The review of std.hash package

Regan Heath regan at netmail.co.nz
Thu Aug 9 03:15:07 PDT 2012


On Thu, 09 Aug 2012 10:59:47 +0100, David Nadlinger <see at klickverbot.at>  
wrote:

> On Wednesday, 8 August 2012 at 19:27:54 UTC, Walter Bright wrote:
>> The idea is to have hash act like a component - not with special added  
>> code the user has to write.
>
> Sorry, but I think this is a meaningless statement without specifying  
> what kind of interface the component should adhere to. In my opinion,  
> the proposed std.hash design would be a perfectly valid interface for  
> »accumulate stuff and at some point get a result«-type components.
>
>> In this case, it needs to work like a reduce algorithm, because it is a  
>> reduce algorithm. Need to find a way to make this work.
>
> Hash functions are _not_ analogous to reduce(), because the operation  
> performed by reduce() is stateless, whereas hash functions generally  
> have some internal state.
>
> »Continuing« a reduce() operation by repeatedly calling it with the last  
> partial result as the starting value is only possible because there is  
> no additional state to carry over.
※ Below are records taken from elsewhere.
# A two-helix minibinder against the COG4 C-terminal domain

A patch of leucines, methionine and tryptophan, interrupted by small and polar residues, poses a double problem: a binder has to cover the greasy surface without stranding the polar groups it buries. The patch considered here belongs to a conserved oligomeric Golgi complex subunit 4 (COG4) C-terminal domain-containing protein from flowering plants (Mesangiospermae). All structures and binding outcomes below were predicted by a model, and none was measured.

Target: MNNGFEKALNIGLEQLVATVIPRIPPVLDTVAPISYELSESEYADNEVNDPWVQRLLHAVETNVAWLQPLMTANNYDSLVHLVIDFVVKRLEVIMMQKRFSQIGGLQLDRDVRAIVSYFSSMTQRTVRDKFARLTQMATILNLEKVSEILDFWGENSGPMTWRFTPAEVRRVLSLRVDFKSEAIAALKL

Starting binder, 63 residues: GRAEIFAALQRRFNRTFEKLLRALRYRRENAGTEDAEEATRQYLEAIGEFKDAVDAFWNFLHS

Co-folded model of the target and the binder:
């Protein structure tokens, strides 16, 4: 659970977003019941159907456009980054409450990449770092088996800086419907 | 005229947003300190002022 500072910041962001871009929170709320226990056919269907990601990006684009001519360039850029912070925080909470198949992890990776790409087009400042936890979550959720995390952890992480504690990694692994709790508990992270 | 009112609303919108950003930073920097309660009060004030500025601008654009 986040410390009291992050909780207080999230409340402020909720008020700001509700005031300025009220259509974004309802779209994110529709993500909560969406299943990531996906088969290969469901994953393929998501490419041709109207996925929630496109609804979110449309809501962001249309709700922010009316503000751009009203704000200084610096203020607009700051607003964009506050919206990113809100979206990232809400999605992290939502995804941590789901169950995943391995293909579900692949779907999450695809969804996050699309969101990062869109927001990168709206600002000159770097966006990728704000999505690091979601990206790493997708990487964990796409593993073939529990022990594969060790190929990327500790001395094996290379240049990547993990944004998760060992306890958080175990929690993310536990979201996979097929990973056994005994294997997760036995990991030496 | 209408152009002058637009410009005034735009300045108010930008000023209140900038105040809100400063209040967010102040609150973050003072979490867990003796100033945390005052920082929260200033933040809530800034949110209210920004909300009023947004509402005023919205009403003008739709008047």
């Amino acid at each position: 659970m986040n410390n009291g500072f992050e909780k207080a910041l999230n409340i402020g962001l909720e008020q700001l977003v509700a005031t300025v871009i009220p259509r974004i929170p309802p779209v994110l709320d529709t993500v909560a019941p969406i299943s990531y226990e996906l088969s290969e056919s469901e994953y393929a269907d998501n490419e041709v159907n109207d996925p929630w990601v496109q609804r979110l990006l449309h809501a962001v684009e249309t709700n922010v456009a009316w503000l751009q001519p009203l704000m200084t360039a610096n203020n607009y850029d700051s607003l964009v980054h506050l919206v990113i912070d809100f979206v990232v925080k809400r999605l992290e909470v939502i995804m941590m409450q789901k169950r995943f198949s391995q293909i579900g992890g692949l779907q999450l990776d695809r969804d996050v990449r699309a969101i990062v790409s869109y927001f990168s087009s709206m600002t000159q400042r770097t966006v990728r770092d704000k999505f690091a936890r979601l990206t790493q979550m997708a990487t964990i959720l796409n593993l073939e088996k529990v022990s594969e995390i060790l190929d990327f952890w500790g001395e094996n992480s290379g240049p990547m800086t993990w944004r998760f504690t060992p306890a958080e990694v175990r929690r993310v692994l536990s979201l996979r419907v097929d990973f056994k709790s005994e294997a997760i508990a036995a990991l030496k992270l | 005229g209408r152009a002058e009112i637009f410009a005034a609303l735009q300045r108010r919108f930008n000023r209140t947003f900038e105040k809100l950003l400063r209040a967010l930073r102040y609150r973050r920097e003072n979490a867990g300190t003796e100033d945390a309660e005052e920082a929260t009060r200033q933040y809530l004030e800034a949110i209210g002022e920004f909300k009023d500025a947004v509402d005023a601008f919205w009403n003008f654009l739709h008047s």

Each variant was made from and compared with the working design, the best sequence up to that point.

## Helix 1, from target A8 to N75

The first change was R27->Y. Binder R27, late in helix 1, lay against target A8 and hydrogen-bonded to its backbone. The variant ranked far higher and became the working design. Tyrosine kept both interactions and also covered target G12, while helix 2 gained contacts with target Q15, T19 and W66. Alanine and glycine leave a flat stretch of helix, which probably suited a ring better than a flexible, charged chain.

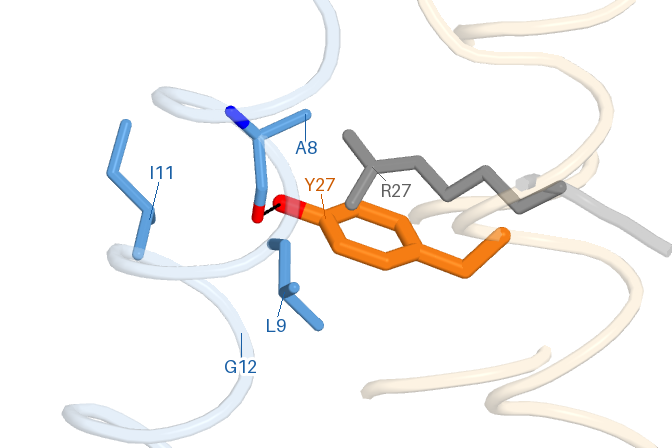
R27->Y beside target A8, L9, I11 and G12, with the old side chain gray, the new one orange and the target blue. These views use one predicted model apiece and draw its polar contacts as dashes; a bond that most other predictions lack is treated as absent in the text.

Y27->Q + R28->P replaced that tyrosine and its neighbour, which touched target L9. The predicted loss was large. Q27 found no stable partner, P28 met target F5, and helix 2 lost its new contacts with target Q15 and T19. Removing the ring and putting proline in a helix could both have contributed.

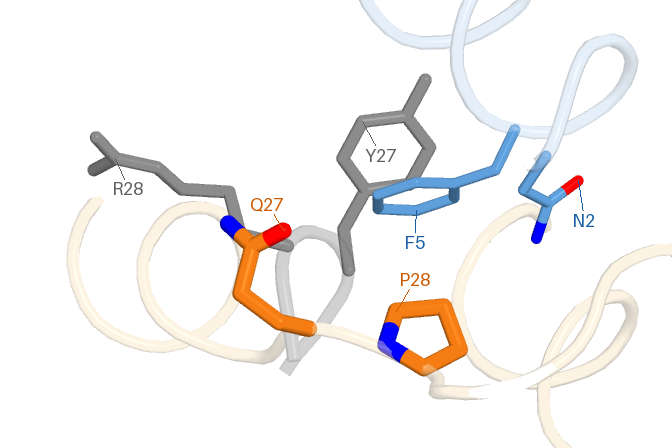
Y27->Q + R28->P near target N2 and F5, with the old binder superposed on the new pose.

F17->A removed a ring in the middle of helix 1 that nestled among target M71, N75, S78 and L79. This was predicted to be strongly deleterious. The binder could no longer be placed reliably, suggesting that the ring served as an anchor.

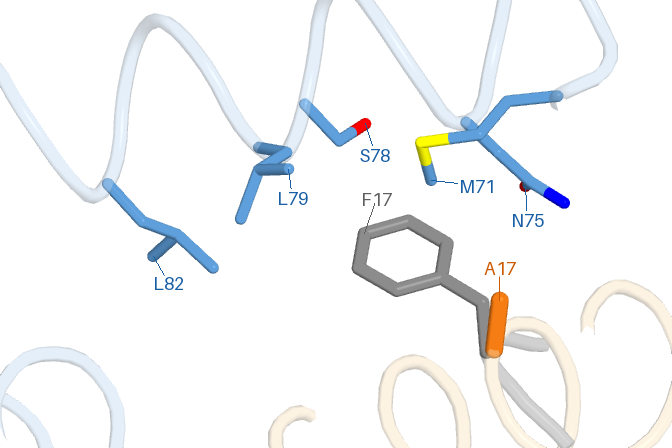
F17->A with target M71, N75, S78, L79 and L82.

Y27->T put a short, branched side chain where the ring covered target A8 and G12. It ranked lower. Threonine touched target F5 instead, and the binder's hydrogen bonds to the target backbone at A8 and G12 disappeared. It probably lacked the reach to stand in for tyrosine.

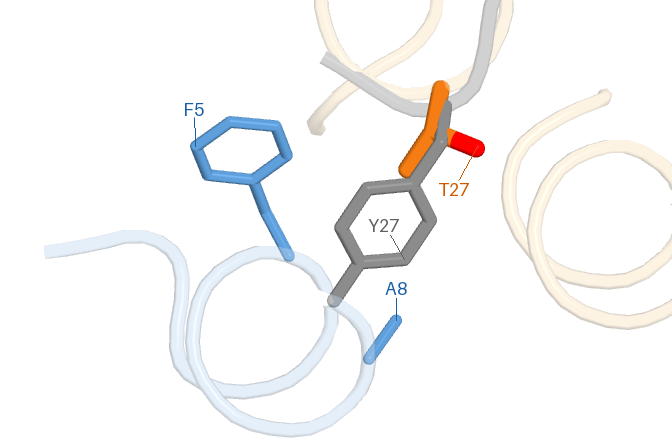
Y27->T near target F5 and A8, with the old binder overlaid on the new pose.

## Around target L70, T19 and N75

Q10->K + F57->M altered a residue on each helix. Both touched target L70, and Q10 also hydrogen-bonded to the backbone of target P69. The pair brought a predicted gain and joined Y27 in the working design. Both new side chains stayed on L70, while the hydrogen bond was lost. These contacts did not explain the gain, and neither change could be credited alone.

To make this work with hashes, you'd  
> have to return something encapsulating the internal state from your hash  
> function.

This isn't necessarily a problem.

> But then, you again need to obtain the actual result from that return  
> value from that result somehow, which defeats the original intent of  
> making it work like reduce – and incidentally is what finish() does.

But, this is a problem.  finish in most cases pads the remaining data to a  
boundary of the internal state size, then completes one more iteration of  
the algorithm to produce the final result.

So, like David has just said, you can have 1 or the other.  Either you can  
chain hashreduce operations together, but you have to perform a manual  
finish step to get the actual result, or you cannot chain hashreduce  
operations together and finish is done automatically when the input range  
is consumed.

Wild thought.. and I have to admit I've not followed the proposed or  
suggested API closely, nor have I used ranges extensively so this may not  
be possible..

If the range/hash object stores the current state and returns this as the  
result of hashreduce, it would be chainable.  If it also had a "Digest"  
property/method which performed finish on a /temporary copy/ of the state  
it would almost be as automatic as reduce.  There would still be a manual  
step to get the result, but it would be analogous to calling toString on  
any range object to output it's "value".  The Digest property/method would  
not modify the internal state, and could be called at any time between  
(not sure there is a point to this) or after chained hashreduce operations.